В мае 1943 года Оппенгеймер провел заседание, на котором было решено каждый вторник устраивать большой вечерний коллоквиум. Он убедил Теллера взять на себя организацию этих собраний. Когда Гровс выразил «озабоченность» по поводу слишком широкой повестки дня, Оппи твердо ответил, что «полностью предан» этой идее. Он сделал лишь одну уступку — ограничил присутствие одними учеными. Роберт категорически настаивал и на обмене информацией с коллегами, работающими на других объектах Манхэттенского проекта. Например, в июне он настоял на приезде в Лос-Аламос работавшего в чикагском метлабе Ферми. Оппенгеймер заявил Гровсу, что ввиду «величайшей важности» визита он слагает с себя всю ответственность за его возможный срыв.
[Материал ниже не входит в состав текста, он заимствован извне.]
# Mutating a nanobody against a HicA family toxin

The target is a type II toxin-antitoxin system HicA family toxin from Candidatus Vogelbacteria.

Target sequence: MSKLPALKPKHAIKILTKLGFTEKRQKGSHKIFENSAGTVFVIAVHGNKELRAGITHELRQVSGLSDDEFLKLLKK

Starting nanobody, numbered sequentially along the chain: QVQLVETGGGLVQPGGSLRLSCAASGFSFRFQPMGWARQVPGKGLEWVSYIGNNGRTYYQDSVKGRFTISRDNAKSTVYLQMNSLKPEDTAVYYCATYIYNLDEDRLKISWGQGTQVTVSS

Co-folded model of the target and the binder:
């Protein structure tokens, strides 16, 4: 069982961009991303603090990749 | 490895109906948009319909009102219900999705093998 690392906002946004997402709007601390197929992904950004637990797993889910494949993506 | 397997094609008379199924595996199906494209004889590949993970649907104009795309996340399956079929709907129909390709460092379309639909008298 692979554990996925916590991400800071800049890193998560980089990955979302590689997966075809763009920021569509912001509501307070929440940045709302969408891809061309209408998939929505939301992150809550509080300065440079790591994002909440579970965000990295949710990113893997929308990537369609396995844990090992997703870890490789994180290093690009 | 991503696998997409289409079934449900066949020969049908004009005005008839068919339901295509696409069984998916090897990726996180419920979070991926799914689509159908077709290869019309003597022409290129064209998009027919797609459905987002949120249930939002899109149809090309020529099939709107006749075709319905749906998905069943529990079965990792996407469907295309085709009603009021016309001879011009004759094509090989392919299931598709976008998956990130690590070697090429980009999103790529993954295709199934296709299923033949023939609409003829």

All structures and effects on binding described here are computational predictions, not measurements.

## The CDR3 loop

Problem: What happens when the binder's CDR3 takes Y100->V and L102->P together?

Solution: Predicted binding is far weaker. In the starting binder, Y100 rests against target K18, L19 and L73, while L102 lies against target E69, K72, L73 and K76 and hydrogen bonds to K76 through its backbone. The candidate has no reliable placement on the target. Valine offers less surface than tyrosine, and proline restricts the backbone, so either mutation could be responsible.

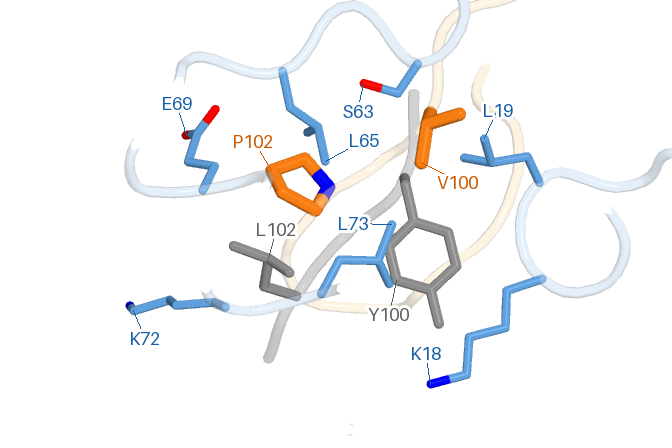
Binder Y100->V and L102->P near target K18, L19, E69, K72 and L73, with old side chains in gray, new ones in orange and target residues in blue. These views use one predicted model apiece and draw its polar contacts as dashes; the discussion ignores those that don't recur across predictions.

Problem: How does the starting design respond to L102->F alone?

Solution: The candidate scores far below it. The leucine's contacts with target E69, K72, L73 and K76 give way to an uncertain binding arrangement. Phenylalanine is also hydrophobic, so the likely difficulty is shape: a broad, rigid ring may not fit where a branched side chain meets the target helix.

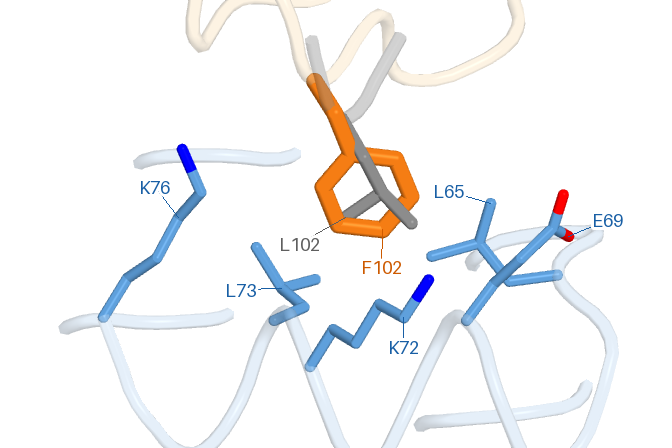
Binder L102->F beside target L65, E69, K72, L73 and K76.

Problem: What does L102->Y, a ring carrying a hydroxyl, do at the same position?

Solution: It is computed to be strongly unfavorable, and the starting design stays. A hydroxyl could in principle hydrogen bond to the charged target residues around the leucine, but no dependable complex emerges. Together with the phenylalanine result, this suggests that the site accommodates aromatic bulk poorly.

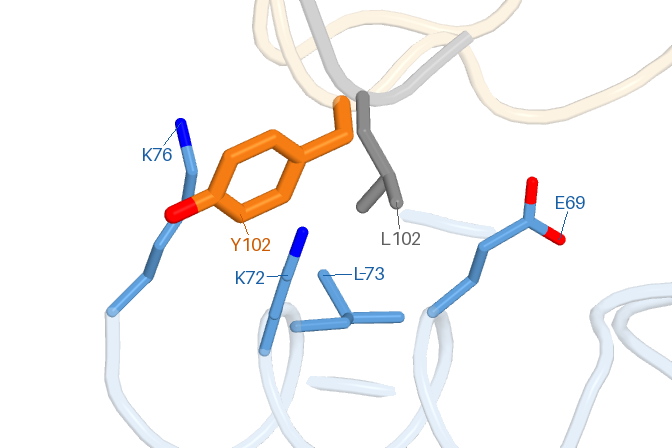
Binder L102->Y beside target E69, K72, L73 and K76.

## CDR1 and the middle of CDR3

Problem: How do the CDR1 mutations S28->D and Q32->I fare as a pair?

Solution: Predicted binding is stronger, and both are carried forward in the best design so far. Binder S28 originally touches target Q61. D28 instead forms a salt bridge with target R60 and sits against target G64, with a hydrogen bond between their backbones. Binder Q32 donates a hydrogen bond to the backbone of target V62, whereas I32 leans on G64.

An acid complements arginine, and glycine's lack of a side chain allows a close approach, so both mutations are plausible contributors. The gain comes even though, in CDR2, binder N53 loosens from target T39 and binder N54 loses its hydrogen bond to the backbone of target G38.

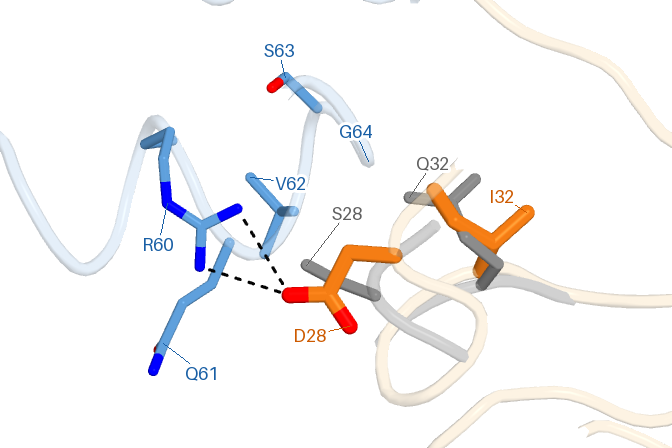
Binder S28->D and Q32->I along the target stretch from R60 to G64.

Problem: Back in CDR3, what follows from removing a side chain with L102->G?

Гровс уступил.
В конце лета 1943 года Оппенгеймер объяснил свои взгляды на безопасность офицеру, отвечавшему за секретность Манхэттенского проекта, следующим образом: «Мой взгляд на всю эту мороку, разумеется, состоит в том, что [основная] информация, которой мы оперируем, вероятно, известна правительствам всех стран, озаботившихся ее поиском. А информация о том, чем мы конкретно занимаемся, возможно, никому не принесет пользы, потому что она чертовски сложна». Опасность, убеждал он, заключается не в том, что техническая информация о бомбе может просочиться в чужую страну. Подлинной тайной является «накал наших усилий» и степень «связанных с ними международных инвестиций». Если бы другие страны заметили, какие ресурсы Америка бросила на создание бомбы, они попытались бы скопировать проект у себя. Но даже такие сведения, как считал Оппенгеймер, «не повлияли бы на Россию», хотя могли оказать «большой эффект на Германию — в этом я убежден… не меньше всех остальных».
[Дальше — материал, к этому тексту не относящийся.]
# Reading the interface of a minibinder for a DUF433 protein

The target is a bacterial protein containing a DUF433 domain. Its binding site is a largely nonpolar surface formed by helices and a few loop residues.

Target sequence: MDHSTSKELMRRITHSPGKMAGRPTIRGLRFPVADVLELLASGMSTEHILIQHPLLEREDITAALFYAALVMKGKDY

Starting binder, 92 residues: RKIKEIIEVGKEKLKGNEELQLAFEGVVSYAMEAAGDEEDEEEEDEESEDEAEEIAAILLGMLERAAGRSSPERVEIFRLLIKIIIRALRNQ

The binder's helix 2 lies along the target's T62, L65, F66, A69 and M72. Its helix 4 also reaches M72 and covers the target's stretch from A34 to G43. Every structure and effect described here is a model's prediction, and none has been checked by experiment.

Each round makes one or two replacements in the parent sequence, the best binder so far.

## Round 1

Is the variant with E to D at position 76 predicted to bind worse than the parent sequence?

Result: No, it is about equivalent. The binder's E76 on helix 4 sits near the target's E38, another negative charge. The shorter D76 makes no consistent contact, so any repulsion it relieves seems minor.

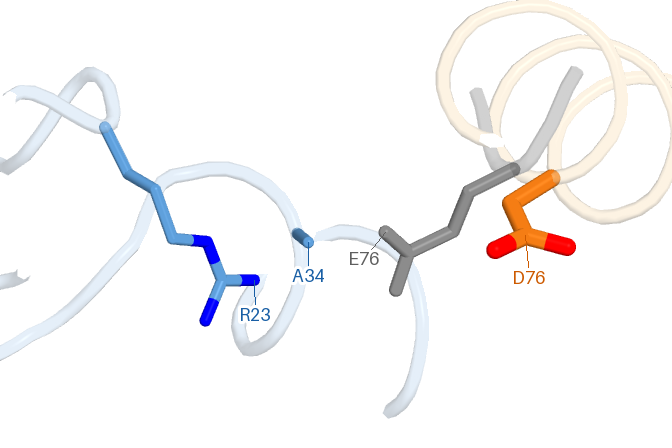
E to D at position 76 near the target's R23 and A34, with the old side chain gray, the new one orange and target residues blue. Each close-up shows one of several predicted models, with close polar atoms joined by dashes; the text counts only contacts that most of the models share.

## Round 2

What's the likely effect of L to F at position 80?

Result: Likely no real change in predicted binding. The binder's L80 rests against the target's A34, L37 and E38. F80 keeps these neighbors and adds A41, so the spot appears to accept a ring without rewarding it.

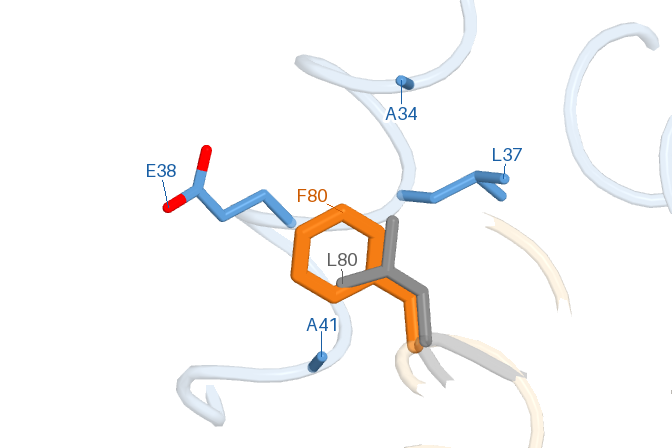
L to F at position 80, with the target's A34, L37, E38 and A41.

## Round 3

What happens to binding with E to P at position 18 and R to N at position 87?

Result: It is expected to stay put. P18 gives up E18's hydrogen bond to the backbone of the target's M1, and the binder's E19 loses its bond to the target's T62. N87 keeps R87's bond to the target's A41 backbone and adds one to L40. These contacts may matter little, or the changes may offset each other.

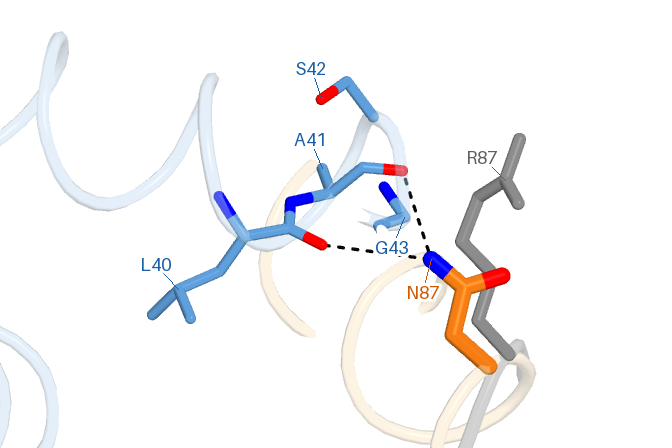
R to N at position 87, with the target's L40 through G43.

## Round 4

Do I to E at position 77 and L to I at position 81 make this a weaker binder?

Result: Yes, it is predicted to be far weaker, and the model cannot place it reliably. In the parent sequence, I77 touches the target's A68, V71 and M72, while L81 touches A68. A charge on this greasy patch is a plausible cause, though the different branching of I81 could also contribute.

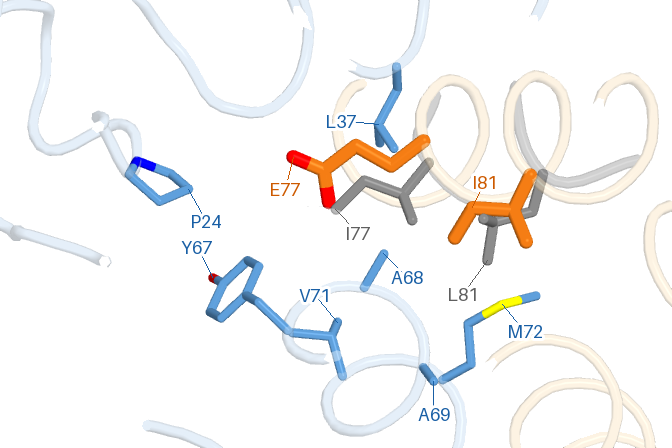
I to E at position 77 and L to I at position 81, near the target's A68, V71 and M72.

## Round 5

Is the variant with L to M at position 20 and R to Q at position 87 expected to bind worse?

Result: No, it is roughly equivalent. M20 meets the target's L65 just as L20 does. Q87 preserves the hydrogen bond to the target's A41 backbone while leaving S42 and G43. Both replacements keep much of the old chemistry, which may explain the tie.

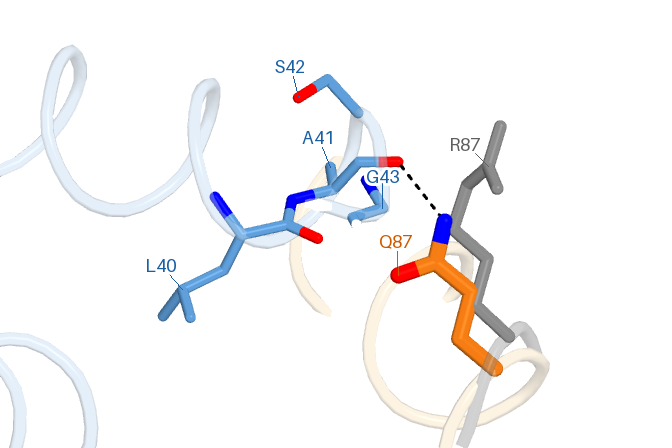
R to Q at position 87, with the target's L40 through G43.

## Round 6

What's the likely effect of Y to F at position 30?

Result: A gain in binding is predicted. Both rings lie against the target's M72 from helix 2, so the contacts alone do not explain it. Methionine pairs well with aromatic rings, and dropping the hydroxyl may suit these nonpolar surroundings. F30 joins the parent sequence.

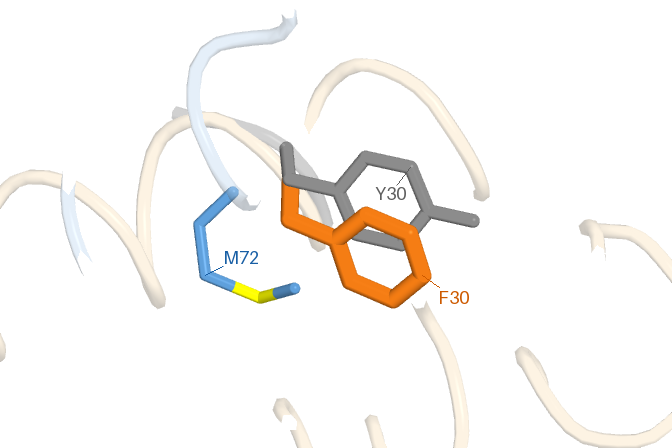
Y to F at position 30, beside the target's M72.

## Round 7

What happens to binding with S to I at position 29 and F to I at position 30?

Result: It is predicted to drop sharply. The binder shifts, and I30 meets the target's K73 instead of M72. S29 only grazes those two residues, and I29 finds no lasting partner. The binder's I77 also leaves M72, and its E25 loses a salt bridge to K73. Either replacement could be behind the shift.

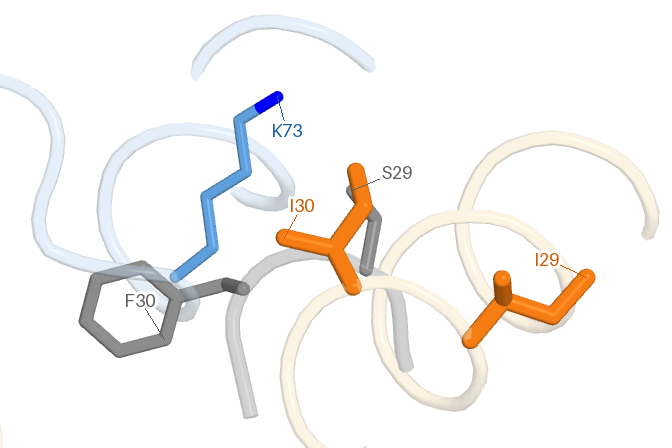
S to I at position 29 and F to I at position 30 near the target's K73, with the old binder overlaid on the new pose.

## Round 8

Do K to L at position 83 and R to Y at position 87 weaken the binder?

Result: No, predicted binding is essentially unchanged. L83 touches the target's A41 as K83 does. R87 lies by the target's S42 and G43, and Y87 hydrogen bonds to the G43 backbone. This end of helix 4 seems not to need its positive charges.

В то время как внимание Оппенгеймера отвлекали своими требованиями офицеры службы безопасности, его юные протеже со своей стороны жаловались на неуклюжее армейское руководство проектом и потерю драгоценного времени. К началу работы лаборатории в Лос-Аламосе в марте 1943 года с момента открытия деления ядра атома урана прошло уже четыре года, и большинство физиков, занятых в проекте, предполагали, что их немецкие конкуренты опережают их по меньшей мере на пару лет. Ученых, отчаянно сознающих безотлагательность проекта, бесили армейские правила соблюдения секретности и все, что вызывало заминки. Летом Фил Моррисон написал «дорогому Опье» письмо из метлаба, сообщая, что «порыв, характерный для работы в прошлую зиму, почти улетучился. Отношения между нашими людьми и поставщиками невероятно скверные… результат неприемлем и несовместим с быстрым прогрессом». Десяток младших научных сотрудников чикагской лаборатории потеряли терпение и написали коллективное письмо президенту Рузвельту, указывая на то, что, по их «трезвому суждению, проект запаздывает. Армейское руководство действует по шаблону…» Требовалось ускорение. А военные не советуются с «теми немногими учеными, кто имеет компетенцию в новой сфере. Такое поведение ставит жизнь нашей страны под угрозу».